What is being asked:
Repeat exactly the lines from the first line of the records through the line containing "The target is", and nothing more.
>>
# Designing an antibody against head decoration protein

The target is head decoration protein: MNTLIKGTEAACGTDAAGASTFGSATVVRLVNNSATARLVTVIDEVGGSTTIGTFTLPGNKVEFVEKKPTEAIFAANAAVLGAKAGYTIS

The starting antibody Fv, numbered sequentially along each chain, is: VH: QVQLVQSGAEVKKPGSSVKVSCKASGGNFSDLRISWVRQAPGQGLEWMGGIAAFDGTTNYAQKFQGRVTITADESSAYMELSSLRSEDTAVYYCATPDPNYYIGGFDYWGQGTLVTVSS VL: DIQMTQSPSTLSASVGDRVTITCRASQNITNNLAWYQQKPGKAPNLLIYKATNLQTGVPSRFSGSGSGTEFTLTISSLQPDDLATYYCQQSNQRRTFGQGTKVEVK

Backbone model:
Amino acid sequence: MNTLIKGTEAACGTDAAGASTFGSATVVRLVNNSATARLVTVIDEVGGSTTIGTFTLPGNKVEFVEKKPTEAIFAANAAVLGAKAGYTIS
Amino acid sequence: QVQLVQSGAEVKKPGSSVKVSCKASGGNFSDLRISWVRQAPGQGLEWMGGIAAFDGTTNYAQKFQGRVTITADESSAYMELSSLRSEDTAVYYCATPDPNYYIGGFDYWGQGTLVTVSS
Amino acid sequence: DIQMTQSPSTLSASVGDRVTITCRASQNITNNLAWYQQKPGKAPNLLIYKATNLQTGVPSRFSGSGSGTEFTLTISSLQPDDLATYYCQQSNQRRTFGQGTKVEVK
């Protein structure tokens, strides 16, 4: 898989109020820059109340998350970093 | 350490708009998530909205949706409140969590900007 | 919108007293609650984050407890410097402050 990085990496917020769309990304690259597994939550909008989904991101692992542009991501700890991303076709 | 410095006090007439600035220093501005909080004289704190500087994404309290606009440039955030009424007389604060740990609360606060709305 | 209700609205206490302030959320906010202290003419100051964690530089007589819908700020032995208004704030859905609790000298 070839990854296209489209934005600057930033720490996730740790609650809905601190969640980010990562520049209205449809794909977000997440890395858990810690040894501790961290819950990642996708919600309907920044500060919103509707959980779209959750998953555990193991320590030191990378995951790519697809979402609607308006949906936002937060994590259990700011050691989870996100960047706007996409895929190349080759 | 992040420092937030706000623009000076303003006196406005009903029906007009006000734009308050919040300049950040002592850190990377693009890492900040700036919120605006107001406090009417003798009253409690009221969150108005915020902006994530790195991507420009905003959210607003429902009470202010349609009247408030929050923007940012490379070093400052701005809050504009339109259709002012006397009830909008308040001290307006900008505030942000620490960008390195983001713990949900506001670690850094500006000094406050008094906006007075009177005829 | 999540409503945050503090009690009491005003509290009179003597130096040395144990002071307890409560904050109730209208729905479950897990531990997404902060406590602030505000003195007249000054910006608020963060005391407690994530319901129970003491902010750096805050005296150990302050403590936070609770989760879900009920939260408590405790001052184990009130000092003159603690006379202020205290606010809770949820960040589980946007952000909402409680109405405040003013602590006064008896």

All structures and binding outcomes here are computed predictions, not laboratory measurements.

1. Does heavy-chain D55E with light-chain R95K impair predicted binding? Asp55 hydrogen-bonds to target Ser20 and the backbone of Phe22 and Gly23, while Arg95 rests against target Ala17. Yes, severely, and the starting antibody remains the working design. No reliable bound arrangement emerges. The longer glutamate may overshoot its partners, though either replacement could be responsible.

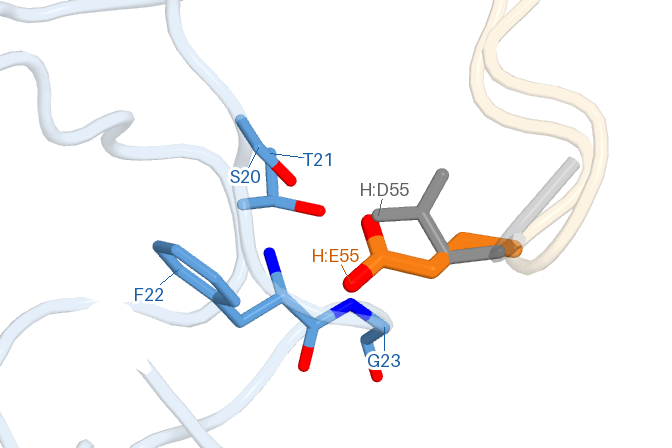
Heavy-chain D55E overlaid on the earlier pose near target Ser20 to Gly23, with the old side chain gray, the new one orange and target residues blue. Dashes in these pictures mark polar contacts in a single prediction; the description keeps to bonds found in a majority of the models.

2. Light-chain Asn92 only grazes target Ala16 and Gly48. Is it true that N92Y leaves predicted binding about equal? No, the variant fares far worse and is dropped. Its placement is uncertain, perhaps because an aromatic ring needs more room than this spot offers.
<<
Output:
# Designing an antibody against head decoration protein

The target is head decoration protein: MNTLIKGTEAACGTDAAGASTFGSATVVRLVNNSATARLVTVIDEVGGSTTIGTFTLPGNKVEFVEKKPTEAIFAANAAVLGAKAGYTIS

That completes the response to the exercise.